Dingqin Hu, Jiehao Fu, Shanshan Chen, Jun Li, Qianguang Yang, Jie Gao, Hua Tang, Zhipeng Kan, Tainan Duan, Shirong Lu, Kuan Sun, Zeyun Xiao

《化学科学与工程前沿(英文)》 2021年 第15卷 第3期   页码 571-578 doi: 10.1007/s11705-020-2010-1

摘要: Emerging needs for the large-scale industrialization of organic solar cells require high performance cathode interlayers to facilitate the charge extraction from organic semiconductors. In addition to improving the efficiency, stability and processability issues are major challenges. Herein, we design block copolymers with well controlled chemical composition and molecular weight for cathode interlayer applications.
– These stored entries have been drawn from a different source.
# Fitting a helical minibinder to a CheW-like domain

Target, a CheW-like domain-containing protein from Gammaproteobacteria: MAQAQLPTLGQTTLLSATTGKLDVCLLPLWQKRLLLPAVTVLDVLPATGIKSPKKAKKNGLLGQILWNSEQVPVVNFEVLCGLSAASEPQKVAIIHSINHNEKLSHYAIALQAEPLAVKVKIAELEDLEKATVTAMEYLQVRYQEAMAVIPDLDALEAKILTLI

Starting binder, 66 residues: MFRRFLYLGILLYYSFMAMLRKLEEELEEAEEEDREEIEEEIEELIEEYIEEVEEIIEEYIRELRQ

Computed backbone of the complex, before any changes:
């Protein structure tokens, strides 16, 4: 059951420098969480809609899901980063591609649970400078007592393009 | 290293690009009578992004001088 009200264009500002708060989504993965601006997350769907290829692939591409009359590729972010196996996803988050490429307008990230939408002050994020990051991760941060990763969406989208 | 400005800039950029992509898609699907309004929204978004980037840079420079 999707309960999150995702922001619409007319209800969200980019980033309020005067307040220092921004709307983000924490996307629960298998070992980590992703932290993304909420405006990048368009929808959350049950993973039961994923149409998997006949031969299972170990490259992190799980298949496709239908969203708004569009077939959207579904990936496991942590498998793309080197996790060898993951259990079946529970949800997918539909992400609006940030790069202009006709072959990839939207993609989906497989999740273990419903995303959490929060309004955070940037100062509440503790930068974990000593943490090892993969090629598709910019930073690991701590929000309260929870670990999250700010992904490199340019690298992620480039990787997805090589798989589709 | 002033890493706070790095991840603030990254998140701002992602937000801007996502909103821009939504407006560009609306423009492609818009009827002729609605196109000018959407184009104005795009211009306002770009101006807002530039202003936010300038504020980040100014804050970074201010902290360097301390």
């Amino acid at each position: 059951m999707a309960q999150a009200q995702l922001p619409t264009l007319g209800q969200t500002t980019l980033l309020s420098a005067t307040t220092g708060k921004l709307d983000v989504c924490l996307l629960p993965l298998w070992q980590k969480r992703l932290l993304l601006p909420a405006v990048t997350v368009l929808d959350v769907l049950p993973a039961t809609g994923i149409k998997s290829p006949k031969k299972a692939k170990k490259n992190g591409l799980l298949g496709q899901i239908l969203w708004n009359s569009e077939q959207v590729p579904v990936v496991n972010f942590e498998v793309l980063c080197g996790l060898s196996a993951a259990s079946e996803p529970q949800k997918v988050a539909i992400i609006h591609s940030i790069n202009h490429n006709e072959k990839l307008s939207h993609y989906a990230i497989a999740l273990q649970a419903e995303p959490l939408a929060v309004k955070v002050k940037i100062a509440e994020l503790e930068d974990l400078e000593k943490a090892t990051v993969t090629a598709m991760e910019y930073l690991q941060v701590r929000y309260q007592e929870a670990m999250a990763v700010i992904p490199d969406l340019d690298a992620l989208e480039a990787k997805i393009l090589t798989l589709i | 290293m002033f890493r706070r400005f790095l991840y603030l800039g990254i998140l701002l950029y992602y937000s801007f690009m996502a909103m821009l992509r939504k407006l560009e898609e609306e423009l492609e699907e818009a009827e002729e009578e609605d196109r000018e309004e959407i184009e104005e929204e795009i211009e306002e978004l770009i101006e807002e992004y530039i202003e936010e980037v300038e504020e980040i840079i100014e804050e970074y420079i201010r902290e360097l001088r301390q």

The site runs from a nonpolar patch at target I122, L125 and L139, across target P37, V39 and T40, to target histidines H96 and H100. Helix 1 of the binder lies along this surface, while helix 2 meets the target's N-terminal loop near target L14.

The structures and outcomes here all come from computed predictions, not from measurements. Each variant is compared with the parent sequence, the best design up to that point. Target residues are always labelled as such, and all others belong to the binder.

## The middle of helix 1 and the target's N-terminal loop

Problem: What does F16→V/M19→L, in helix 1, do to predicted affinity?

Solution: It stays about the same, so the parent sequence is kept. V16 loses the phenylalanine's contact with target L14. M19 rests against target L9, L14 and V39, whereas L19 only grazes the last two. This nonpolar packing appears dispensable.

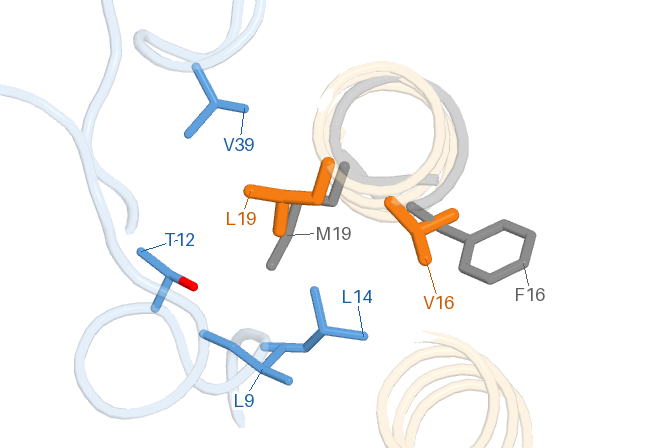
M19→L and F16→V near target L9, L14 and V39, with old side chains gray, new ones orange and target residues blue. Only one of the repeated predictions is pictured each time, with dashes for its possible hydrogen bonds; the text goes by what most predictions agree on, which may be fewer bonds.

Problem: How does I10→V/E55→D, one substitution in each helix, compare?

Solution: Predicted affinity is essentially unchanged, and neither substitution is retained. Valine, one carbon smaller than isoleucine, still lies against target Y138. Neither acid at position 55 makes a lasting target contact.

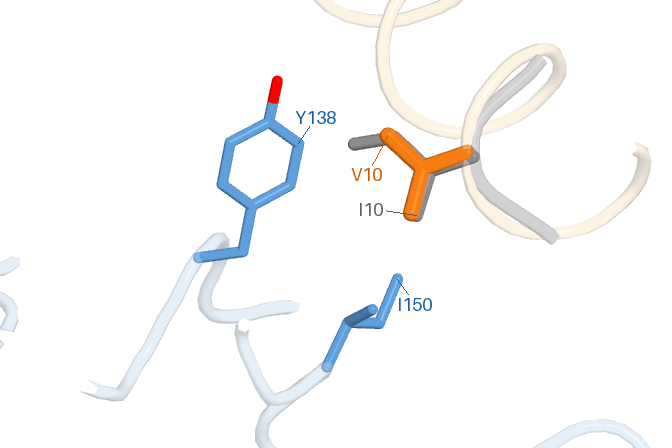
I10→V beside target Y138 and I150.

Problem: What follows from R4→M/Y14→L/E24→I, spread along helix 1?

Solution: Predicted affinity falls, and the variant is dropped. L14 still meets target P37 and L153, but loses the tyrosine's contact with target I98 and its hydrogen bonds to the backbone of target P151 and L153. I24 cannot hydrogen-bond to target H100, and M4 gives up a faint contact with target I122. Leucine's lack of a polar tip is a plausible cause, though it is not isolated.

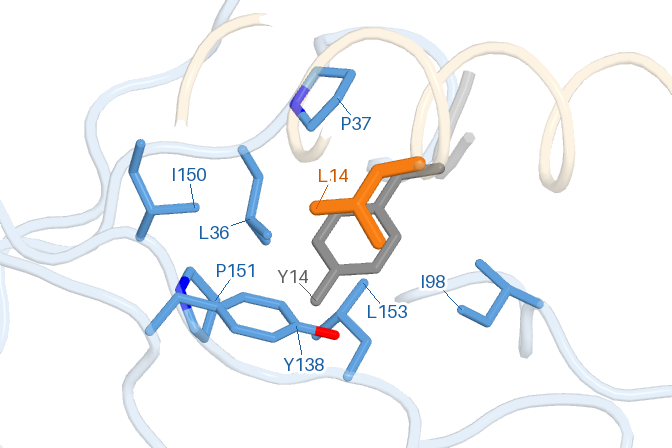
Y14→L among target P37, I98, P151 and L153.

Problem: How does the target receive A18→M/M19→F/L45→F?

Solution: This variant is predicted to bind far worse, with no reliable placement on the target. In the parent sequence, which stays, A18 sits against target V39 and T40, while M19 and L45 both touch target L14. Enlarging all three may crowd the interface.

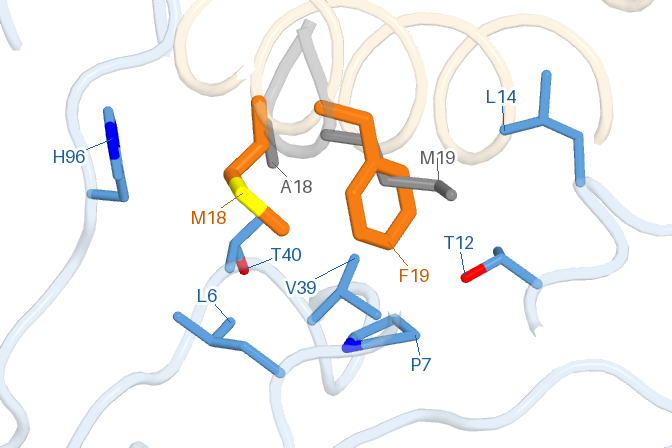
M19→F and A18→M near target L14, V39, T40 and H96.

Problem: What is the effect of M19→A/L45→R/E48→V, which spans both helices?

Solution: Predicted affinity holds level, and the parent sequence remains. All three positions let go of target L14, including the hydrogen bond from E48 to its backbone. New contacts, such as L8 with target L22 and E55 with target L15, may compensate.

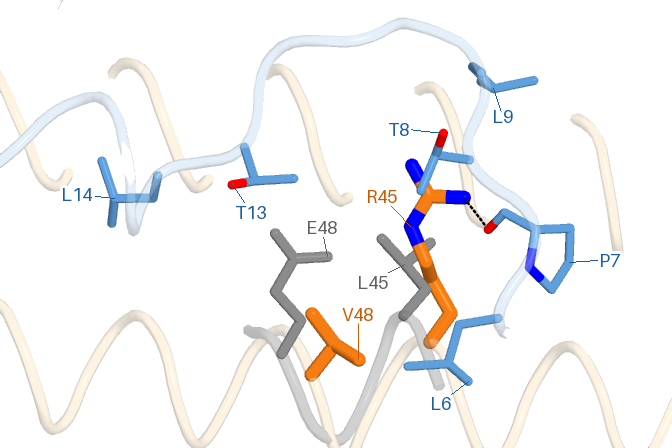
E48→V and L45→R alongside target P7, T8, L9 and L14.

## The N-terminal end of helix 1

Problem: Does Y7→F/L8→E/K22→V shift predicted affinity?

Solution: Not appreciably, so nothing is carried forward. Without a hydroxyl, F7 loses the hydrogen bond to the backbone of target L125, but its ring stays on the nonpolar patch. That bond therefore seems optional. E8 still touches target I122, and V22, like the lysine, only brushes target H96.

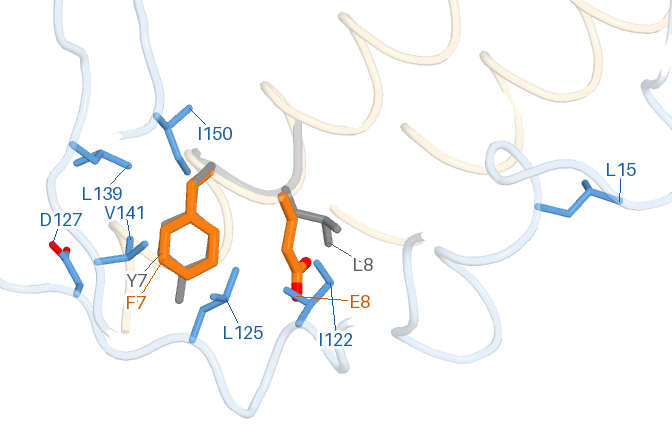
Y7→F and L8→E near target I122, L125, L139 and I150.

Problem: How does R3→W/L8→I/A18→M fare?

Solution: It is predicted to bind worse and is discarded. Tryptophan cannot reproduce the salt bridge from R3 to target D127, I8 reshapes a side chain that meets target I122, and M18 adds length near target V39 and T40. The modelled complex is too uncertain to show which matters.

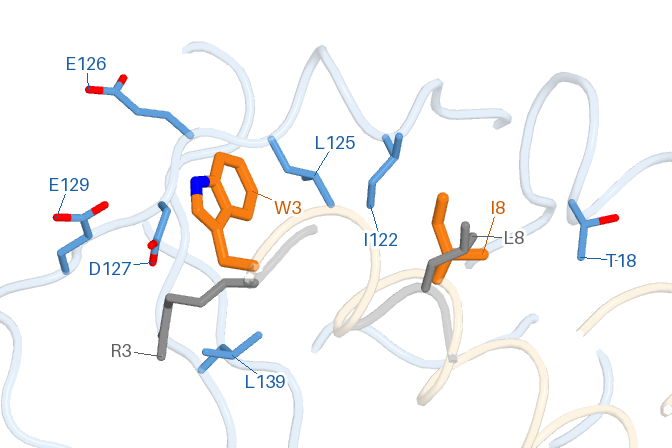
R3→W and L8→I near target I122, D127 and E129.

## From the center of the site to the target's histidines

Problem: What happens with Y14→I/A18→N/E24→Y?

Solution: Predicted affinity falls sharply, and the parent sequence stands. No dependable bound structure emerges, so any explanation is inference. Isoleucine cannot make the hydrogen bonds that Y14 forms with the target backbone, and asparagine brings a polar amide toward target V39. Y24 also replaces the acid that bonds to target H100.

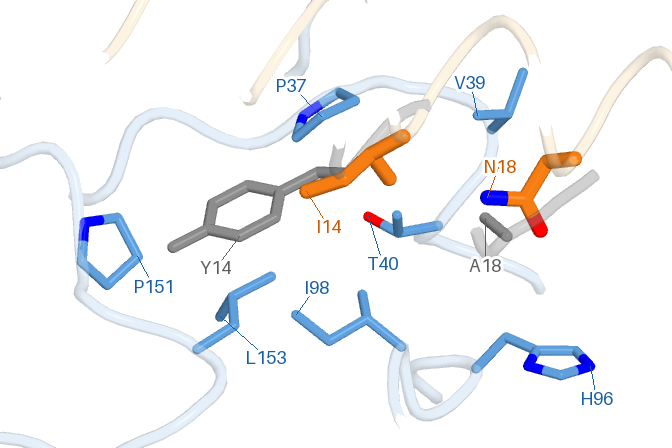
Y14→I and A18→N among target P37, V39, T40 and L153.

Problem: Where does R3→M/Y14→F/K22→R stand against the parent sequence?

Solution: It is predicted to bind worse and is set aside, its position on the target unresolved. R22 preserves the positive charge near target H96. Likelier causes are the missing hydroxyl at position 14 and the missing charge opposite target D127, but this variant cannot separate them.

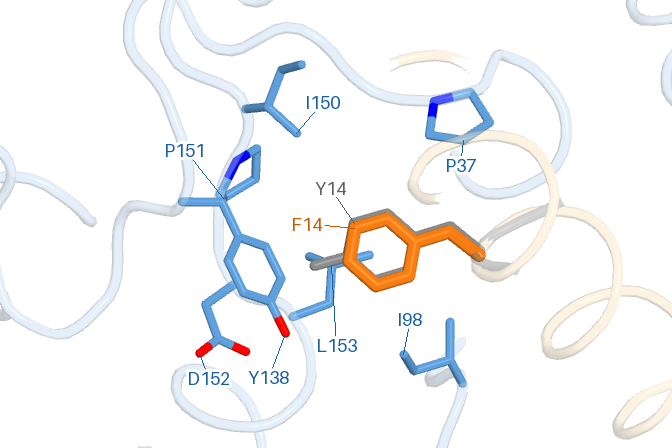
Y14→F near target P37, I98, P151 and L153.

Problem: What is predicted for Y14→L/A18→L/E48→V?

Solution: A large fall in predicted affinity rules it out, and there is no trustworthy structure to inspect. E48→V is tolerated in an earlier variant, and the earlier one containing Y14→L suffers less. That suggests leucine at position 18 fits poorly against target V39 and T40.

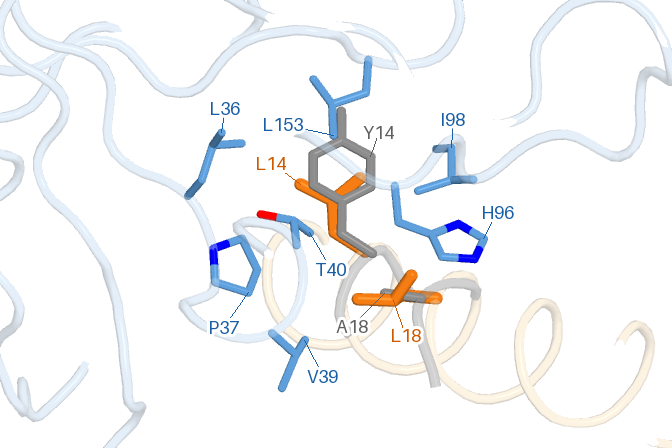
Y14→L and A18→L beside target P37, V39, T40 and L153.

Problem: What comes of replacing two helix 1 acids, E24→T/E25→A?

The block copolymer coated cathodes display high optical transmittance and low work function. Conductivity studies reveal that the block copolymer thin film has abundant conductive channels and excellent longitudinal electron conductivity due to the interpenetrating networks formed by the polymer blocks. Applications of the cathode interlayers in organic solar cells provide higher power conversion efficiency and better stability compared to the most widely-applied ZnO counterparts. Furthermore, no post-treatment is needed which enables excellent processability of the block copolymer based cathode interlayer.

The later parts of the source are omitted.